I Am Not Your Negro | Relax, Ja Morant Is Young, Rich, And Evolving

James Baldwin predicted this. Take one look at the documentary “I Am Not Your Negro” and you will understand.

Black men, propped up by the world to be both polarizing and beloved, only to find backlash when who they are in the moment becomes public. Ja Morant is the latest embodiment of a phenomenon so common in the American fabric that it startles the senses with how real the character the world created can get.

Reality vs. Sur-Reality

Although Ja Morant is a public figure that brings joy to the masses through his magic with a basketball, he is still a 23-year-old. The weight of a franchise, corporate brands, and a manufactured morality code that sells the fantasy of the NBA and its athletes is heavy; it was almost a certainty that any young person would crack. We also live in an all-access social media era with no chill, and boundaries of respectability have been blurred beyond measure.
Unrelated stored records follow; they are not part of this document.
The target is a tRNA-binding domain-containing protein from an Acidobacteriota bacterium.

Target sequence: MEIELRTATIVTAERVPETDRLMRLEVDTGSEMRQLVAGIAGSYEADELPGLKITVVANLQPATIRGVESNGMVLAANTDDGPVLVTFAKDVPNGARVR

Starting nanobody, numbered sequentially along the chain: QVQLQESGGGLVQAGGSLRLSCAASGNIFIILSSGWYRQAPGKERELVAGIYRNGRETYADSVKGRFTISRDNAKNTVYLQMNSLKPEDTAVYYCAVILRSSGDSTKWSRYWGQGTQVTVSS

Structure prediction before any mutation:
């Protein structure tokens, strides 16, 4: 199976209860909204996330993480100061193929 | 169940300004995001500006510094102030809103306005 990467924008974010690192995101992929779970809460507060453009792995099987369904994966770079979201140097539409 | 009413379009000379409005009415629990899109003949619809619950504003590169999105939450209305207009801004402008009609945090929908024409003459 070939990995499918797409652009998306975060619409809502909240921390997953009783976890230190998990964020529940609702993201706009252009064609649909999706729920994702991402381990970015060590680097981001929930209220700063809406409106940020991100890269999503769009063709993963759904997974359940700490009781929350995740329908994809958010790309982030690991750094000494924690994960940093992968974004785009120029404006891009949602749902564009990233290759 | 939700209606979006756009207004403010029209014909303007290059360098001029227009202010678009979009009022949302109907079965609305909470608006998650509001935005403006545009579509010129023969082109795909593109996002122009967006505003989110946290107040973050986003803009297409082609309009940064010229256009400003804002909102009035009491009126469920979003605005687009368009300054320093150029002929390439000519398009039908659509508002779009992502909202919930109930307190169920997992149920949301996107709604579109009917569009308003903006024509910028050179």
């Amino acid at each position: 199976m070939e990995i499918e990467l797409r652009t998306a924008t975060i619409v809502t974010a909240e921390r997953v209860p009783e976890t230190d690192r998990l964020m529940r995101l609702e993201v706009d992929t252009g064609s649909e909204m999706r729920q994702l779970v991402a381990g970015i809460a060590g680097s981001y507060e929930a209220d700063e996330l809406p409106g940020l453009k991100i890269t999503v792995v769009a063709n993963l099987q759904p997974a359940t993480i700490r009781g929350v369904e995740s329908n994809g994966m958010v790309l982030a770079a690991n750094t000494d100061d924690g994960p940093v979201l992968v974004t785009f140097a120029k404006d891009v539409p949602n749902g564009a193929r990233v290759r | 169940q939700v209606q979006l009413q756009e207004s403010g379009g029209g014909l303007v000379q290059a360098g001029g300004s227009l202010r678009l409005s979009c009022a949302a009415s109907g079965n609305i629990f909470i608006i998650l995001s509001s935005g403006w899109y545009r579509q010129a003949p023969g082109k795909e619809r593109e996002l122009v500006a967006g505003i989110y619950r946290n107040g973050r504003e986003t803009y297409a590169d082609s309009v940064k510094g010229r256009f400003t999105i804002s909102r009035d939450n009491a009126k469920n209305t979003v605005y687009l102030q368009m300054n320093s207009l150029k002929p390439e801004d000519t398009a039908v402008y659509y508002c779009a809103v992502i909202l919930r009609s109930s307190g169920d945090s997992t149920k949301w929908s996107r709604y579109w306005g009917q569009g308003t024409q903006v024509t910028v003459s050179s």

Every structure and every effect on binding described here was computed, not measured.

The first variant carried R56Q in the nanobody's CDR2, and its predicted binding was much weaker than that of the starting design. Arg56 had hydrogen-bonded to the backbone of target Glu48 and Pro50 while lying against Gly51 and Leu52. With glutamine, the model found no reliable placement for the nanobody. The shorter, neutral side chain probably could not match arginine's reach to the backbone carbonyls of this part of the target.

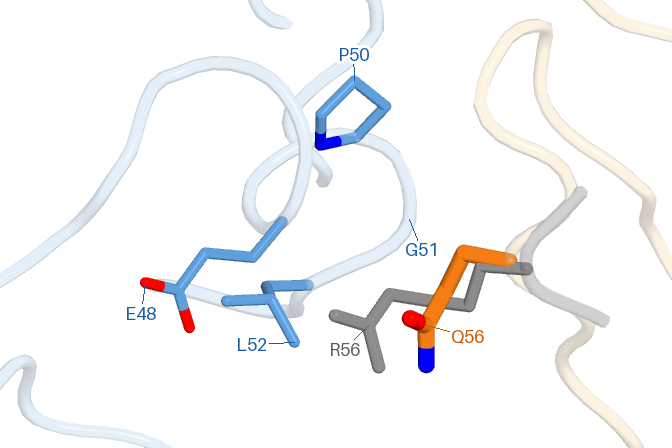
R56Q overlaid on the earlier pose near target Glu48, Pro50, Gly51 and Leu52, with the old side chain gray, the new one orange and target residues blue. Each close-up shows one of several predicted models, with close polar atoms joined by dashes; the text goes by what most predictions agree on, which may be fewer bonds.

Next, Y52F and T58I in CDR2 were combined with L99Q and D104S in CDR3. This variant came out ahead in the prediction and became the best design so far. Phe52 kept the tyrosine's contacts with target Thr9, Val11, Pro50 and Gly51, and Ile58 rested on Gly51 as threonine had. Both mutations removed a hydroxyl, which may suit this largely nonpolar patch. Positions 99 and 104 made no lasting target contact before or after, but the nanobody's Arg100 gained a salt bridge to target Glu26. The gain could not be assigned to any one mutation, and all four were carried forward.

Drop any NBA superstar athlete pre-social media, and you’ll have many lucky players who had the benefit of no mobile phone-to-internet shenanigans. The accountability scale has skewed dramatically with the ability to peek behind the curtain of athletes’ actual lives, and the fumble is bound to occur. It was always happening on some level; we couldn’t see it.

Case in point, the newly righteous Shaquille O’Neal, who with the benefit of age now has the wisdom that escaped him when he was younger lest the threat of a whupping from his step-father Phillip Harrison, the former Army sergeant.

Seven Footer Morality

“It was a bad choice; it was a bad decision, O’Neal said Tuesday during “NBA on TNT. “We have to stop putting ourselves in positions to where they can take away what we’ve worked so hard to get. You should always believe in a higher power. I’ve always had the ability to stop time and say, ‘if I do this, what’s going to be the outcome?’ It’s no excuse for what he did.

“Why are we in the strip club with no shirt? Why are you walking around with a weapon? And why did you hit the live button? So, we have to stop putting ourselves in positions to where they can take away the things that we’ve worked so hard to get. You’re not a rapper. You’re an NBA player.”

There have been many instances where Shaq has revealed his poor choices during his playing career. From practicing in the buff to razzing teammates and trainers with pranks, to hanging out in some unsavory places with notorious gang affiliates back in his early NBA years to his very public beef with Kobe Bryant.

No crimes committed, but some of Shaq’s past actions were not politically correct. We can talk about them in hindsight on his four-episode SHAQ series on HBO because waxing nostalgic is always preferred over answering tricky questions in the moment.

No Safe Quarter

Shaw has had morality bending situations like cheating on his wife. Back in 2003, when Kobe Bryant was arrested on sexual assault charges, the Los Angeles Times quoted a police report as saying Bryant told detectives in Eagle, Colo., “he should have done what Shaq does … that Shaq would pay his women not to say anything” and already had paid up to $1 million “for situations like this.” Bryant wasn’t labeling Shaq a sexual assault assailant but just that he knew how to sidestep potentially embarrassing situations for his clean brand.

In hindsight, being 20-20, Shaq has repeatedly admitted that “when you live that double life, you get caught up.”

Although Morant’s incidents have involved violence, a display of attributes not fitting your public persona can take on a range of suspect behavior. Shaq is not absolved of this in his youthful playing career either.

Ja Morant is not a morality totem. Ja Morant is not the NBA, corporate America, or your Negro. He is a young man adjusting to fame and pop culture while being thrust into the center in a world where social media culture is breeding our children to indulge in certain clout-chasing, childish actions, as they evolve into adulthood.

Now let’s watch him work out of the trick bag.